Reapit in Australia & New Zealand

Rate cuts vs rising costs – the tug of war facing buyers in 2025
August 20, 2025

Rate cuts vs rising costs – the tug of war facing buyers in 2025

Interest rates are falling, so why aren’t buyers rushing in? Explore how rising living costs are shaping buyer psychology in 2025 and what sales agents can do to stay one step ahead.

The cash rate is finally easing.

Buyers should be racing back to the market.

Except…they’re not. Not really.

Open homes are busy, sure.

First-home buyer enquiry is climbing (thanks, RBA).

But there’s hesitation in the air.

Interest rates may be dropping, yet buyers are still moving like they’ve got bricks in their shoes.

So, what in the holy guacamole is going on?

This is the new tug of war in 2025: rate relief pulling buyers forward…and rising living costs dragging them right back again.

Hang on…aren’t buyers coming back?

Yes…enquiry is rising, but enquiry doesn’t always equal urgency.

@realty’s June 2025 Property Market Report shows open home numbers and enquiry volumes have lifted since the rate cuts, yet days on market aren’t budging much – a strong sign buyers are shopping, not signing.

Why are people still dragging their feet?

1. Money is still tight (even with cheaper debt)

Sure, mortgages are relaxing.

But have you seen the price of lettuce lately?

Lettuce pray for cheaper greens 🙏

ABS data for May shows food and non-alcoholic beverages rose 2.9%, rents climbing 7.7% and health/insurance costs up over 4% YoY.

So, buyers are doing that fun mental maths: Yes, I can borrow more…but can I actually live once I move in?

2. Fatigue from the rate rollercoaster

Buyers aren’t panicking over RBA decisions the way they used to.

As realestate.com.au reports, “Almost half of homebuyers weren’t impacted by interest rates at all… those who were said the biggest impacts were on budget (43%) and the type of property they could afford (32%).”

3. Affordability keeps buyers cautious

As Cotality’s Research Director Tim Lawless explains, “Today’s 25bp rate cut will improve capacity and support confidence…but affordability challenges are likely to keep a lid on price growth.”

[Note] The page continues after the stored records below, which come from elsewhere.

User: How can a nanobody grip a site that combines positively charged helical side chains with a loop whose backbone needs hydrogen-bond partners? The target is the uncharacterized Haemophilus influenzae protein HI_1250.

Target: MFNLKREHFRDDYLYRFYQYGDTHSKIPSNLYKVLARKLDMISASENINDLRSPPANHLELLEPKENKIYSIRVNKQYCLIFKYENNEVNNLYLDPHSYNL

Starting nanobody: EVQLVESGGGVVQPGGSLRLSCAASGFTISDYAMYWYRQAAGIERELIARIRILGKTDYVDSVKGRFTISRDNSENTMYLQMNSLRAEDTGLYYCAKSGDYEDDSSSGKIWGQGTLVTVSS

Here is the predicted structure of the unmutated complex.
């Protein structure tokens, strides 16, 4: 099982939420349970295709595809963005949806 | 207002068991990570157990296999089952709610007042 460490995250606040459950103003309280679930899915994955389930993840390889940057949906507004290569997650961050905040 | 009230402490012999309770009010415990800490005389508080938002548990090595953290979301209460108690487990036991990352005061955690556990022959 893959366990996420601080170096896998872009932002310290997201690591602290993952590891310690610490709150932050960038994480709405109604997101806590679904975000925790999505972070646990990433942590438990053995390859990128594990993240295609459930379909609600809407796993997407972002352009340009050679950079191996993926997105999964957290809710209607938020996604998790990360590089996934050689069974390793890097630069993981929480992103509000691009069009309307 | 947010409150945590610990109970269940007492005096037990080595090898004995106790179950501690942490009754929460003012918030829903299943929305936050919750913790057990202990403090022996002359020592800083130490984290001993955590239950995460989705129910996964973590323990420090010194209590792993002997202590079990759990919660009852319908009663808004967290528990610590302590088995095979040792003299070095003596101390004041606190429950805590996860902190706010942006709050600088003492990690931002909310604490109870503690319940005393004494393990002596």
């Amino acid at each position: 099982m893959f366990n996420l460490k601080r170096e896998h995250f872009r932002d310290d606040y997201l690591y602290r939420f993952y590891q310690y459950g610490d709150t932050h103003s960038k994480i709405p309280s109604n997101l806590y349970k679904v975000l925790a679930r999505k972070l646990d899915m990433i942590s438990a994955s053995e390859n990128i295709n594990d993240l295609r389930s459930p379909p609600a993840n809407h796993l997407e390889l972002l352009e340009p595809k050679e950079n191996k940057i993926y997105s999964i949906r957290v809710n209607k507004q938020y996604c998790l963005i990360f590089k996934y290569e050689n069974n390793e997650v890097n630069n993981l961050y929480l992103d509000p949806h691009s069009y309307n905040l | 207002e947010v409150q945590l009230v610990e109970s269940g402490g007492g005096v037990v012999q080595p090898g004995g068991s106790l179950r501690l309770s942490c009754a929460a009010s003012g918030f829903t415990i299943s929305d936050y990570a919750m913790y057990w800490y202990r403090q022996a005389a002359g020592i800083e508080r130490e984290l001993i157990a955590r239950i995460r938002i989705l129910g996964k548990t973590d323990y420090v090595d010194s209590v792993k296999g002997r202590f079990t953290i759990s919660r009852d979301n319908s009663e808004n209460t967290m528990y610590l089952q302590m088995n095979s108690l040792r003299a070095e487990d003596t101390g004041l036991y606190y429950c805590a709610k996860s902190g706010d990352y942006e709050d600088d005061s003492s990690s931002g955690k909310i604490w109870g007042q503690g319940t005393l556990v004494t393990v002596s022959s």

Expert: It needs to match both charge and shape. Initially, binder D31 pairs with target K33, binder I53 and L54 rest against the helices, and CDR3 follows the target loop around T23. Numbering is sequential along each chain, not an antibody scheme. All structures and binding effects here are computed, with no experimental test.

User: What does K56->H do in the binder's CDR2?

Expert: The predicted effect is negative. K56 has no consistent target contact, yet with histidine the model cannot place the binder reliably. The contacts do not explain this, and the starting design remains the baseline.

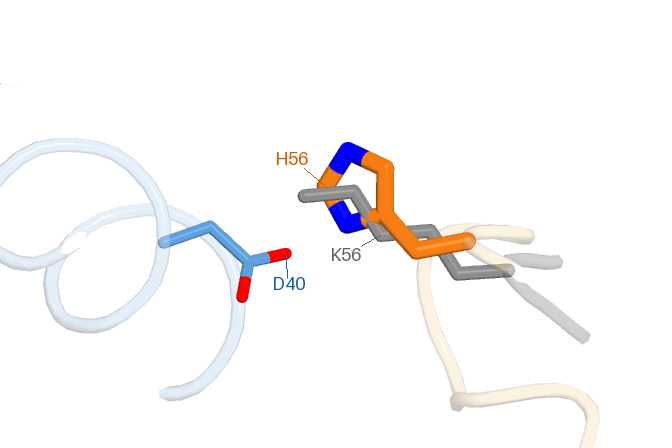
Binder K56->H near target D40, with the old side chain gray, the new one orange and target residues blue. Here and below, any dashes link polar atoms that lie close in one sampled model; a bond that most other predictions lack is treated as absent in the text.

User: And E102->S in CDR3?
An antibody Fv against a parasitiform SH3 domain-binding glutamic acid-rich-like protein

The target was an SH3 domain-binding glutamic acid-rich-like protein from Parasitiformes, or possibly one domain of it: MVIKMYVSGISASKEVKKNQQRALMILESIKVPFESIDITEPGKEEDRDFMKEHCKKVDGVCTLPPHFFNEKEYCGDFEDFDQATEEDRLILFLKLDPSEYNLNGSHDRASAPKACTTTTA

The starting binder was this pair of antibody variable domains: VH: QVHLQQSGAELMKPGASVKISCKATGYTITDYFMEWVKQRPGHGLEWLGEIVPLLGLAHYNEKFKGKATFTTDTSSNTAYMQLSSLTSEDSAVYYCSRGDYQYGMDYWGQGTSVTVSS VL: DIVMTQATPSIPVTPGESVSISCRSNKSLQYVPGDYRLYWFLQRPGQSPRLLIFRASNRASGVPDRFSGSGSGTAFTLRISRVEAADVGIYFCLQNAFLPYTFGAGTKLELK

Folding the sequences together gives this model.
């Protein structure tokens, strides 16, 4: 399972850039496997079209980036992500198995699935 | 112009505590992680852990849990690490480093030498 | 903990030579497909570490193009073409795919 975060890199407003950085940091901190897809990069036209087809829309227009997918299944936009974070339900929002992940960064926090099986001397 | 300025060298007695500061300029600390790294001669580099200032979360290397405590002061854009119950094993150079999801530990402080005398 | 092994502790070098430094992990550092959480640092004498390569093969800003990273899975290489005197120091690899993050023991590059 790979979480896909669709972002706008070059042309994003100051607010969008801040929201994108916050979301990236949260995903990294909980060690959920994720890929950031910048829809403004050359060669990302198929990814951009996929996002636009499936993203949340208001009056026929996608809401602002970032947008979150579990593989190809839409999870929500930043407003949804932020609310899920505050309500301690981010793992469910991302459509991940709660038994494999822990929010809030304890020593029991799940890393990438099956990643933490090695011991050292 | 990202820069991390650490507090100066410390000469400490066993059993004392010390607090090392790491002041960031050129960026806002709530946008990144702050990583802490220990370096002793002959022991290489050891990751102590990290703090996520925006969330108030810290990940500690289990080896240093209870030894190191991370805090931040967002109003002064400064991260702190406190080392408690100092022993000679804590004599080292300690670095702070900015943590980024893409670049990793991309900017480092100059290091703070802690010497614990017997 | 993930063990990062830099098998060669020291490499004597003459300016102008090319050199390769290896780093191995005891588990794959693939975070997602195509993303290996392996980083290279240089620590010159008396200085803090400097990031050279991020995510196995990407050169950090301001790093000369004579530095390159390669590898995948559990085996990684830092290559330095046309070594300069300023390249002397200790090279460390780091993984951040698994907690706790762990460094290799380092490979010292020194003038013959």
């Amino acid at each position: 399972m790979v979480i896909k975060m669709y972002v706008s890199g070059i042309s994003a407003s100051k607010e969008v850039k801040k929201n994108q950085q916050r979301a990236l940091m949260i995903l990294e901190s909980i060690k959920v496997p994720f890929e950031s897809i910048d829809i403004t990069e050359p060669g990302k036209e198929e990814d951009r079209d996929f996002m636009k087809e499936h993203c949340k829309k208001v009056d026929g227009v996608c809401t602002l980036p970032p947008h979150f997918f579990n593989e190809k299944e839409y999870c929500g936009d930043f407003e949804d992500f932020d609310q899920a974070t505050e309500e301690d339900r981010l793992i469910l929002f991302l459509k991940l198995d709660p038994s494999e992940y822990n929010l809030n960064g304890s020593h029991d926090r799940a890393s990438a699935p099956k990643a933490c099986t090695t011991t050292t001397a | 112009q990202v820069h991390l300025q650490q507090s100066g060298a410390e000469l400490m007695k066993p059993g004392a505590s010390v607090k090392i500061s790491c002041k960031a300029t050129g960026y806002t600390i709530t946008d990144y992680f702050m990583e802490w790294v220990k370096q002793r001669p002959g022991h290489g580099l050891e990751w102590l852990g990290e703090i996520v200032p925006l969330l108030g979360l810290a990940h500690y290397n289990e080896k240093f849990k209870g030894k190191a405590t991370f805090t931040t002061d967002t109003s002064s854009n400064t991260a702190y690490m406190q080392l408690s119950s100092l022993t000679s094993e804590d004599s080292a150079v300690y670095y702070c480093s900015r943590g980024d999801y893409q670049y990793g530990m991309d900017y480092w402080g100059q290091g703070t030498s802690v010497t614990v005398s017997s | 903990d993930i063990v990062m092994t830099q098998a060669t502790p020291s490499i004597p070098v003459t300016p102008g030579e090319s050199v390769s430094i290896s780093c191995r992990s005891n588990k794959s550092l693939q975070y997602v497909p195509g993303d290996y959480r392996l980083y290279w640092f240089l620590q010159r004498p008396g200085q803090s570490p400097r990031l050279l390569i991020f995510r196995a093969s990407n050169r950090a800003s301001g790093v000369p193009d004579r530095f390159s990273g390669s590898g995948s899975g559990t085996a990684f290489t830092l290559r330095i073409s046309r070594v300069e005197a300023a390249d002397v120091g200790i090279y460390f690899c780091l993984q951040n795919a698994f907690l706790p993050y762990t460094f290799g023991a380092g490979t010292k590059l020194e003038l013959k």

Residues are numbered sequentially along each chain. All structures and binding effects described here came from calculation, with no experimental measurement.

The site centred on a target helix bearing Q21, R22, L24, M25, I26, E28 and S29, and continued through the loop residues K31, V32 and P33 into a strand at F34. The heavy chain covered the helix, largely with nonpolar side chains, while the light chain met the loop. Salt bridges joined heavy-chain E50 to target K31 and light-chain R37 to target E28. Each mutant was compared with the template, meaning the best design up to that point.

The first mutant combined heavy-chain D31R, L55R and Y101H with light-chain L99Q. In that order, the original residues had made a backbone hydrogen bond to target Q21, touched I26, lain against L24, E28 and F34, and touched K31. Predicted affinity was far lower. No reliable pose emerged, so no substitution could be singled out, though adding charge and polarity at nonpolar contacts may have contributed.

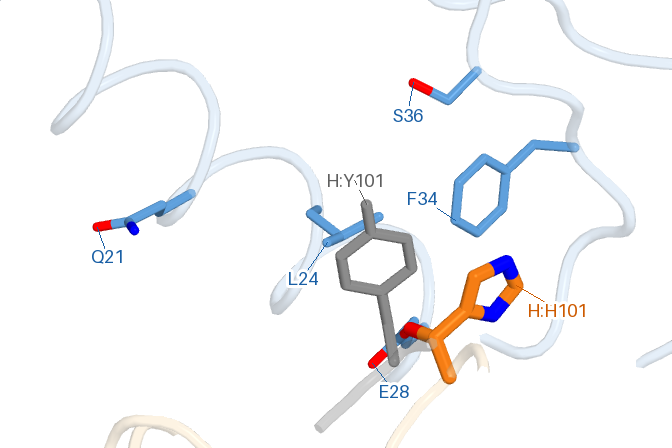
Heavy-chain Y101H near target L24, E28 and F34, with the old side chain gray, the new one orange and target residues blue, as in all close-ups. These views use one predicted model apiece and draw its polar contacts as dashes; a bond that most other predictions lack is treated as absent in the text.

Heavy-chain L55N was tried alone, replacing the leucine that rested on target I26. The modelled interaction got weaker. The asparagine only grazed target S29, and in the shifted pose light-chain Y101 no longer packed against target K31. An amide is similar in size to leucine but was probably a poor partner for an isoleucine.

What does this mean for sales agents?

You’re not dealing with broke buyers – you’re dealing with cautious ones.

That changes the playbook.

Out go fear-based “beat the rate rise” tactics.

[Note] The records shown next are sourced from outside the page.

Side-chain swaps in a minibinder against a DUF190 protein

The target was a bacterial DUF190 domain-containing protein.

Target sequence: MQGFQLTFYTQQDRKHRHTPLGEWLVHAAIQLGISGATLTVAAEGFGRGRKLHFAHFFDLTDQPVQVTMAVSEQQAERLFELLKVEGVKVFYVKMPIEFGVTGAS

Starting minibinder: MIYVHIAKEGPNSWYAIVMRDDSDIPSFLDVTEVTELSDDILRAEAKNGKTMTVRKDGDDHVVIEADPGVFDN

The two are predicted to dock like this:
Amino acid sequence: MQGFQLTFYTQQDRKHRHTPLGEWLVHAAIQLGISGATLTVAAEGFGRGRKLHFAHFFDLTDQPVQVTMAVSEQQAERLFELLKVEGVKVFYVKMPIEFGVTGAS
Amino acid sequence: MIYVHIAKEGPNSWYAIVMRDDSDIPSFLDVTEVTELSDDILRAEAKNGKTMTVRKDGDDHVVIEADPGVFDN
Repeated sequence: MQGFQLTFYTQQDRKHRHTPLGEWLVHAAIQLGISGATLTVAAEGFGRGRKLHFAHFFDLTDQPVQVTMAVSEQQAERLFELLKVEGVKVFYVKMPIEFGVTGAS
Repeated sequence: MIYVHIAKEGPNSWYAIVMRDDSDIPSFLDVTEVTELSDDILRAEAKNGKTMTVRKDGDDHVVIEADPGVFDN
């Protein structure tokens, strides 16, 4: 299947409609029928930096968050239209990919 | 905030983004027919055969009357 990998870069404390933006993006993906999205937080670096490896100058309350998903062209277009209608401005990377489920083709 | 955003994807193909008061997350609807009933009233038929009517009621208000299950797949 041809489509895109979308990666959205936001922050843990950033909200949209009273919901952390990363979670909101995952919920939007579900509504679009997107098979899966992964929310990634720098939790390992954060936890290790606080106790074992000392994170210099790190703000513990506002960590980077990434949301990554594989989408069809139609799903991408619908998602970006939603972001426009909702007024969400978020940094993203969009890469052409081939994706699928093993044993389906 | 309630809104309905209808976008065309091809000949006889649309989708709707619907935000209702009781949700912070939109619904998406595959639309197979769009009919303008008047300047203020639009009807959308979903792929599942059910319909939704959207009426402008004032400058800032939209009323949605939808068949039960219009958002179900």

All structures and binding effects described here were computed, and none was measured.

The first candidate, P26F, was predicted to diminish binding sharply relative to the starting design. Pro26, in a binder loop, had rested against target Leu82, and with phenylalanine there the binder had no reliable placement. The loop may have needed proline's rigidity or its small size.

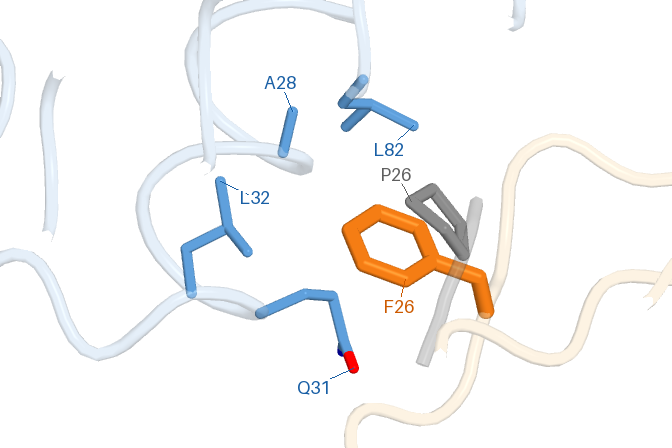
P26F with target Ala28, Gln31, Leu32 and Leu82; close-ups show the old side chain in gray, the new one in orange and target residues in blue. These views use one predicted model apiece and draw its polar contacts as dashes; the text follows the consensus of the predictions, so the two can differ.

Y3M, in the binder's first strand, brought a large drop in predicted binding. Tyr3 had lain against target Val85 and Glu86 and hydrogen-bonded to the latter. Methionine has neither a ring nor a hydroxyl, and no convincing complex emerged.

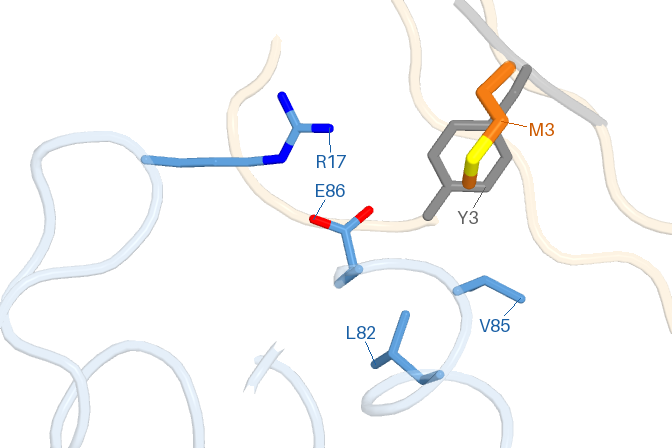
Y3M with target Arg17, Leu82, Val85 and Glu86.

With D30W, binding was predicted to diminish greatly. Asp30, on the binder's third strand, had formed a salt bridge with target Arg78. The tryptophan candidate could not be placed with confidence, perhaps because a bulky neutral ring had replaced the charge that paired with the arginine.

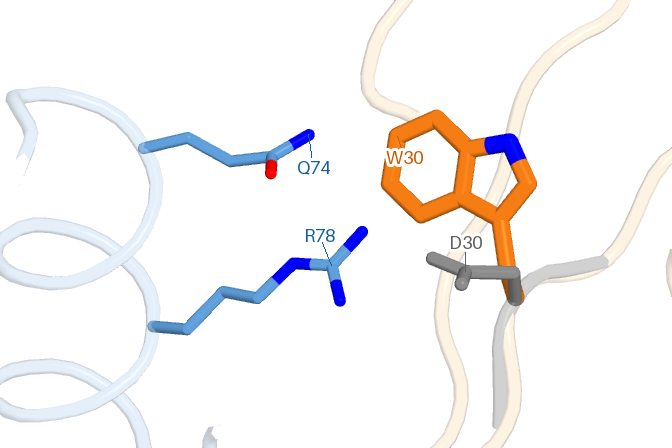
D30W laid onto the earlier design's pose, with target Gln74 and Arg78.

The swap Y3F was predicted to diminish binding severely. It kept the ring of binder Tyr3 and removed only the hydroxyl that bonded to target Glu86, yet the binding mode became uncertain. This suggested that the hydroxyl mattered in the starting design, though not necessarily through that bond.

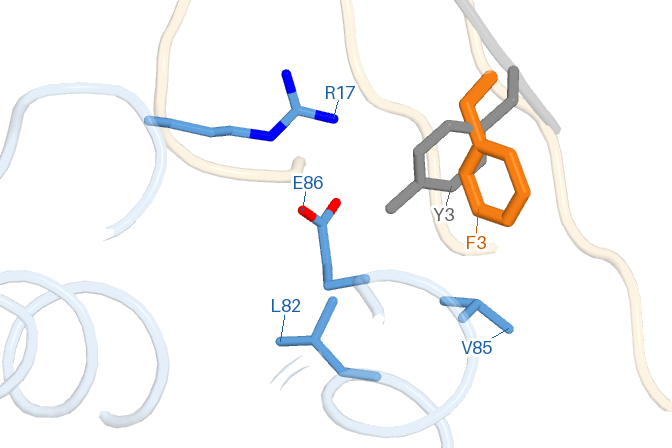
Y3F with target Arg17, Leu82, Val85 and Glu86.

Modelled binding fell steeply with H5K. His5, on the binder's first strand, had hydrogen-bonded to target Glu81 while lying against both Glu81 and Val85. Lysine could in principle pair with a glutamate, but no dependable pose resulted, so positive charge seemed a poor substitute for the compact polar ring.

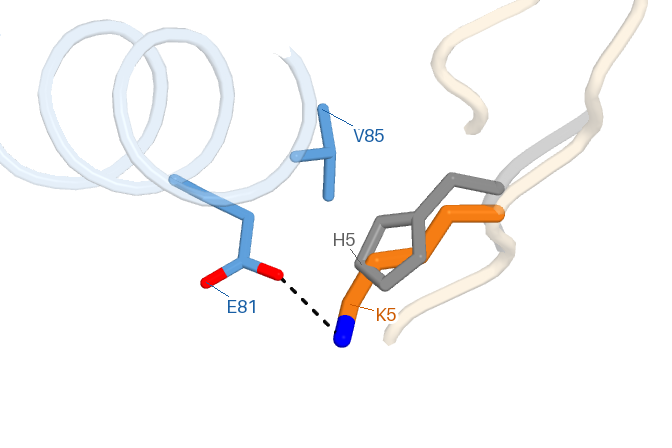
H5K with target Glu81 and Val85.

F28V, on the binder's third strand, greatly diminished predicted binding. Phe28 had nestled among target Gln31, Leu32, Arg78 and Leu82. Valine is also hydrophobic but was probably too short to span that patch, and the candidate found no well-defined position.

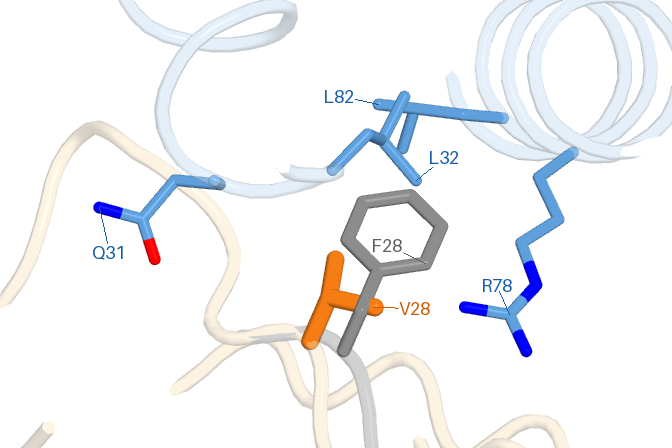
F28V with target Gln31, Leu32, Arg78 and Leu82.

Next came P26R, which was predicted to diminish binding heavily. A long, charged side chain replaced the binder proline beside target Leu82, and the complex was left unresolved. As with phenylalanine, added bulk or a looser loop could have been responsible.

In come tighter follow ups, softer scripts…and a whole lot more empathy.

Tactics that are working right now

Lead with lifestyle outcomes, not cash-rate commentary

Upsizers, downsizers and seachangers don’t move because of the RBA – they move because life is happening. So, talk lifestyle, not monetary policy.

Reset vendor exceptions (early)

Vendors think “rate cuts” = 2021 prices again. Nope!

Use data (like median days on market, local comparables) to bring expectations back to earth.

Shorten your follow up window

Cautious buyers look for any excuse to stall.

If you’re not calling within 24-48 hours post-inspection, someone else is.

Get creative with contact conditions

Longer settlements, pest/building clauses, softer finance exit lines – all help reduce fear in a jittery cost-of-living landscape.

Why Reapit Sales gives agents the edge

If buyers are slower and more distracted, you need to be quicker and more disciplined.

Reapit Sales helps you:

  • Track OFI engagement and buyer engagement across touch points
  • Trigger automated follow-up tasks so warm leads don’t go cold
  • Use buyer data in Analytics+ (take a sticky beak here) to strengthen vendor conversations during campaigns

Yes, rate cuts are welcome but living costs are still biting.

Great property will move in 2025.

The reality? Agents who read the tug of war, adjust their follow up game, and manage expectations with empathy are the ones getting deals done.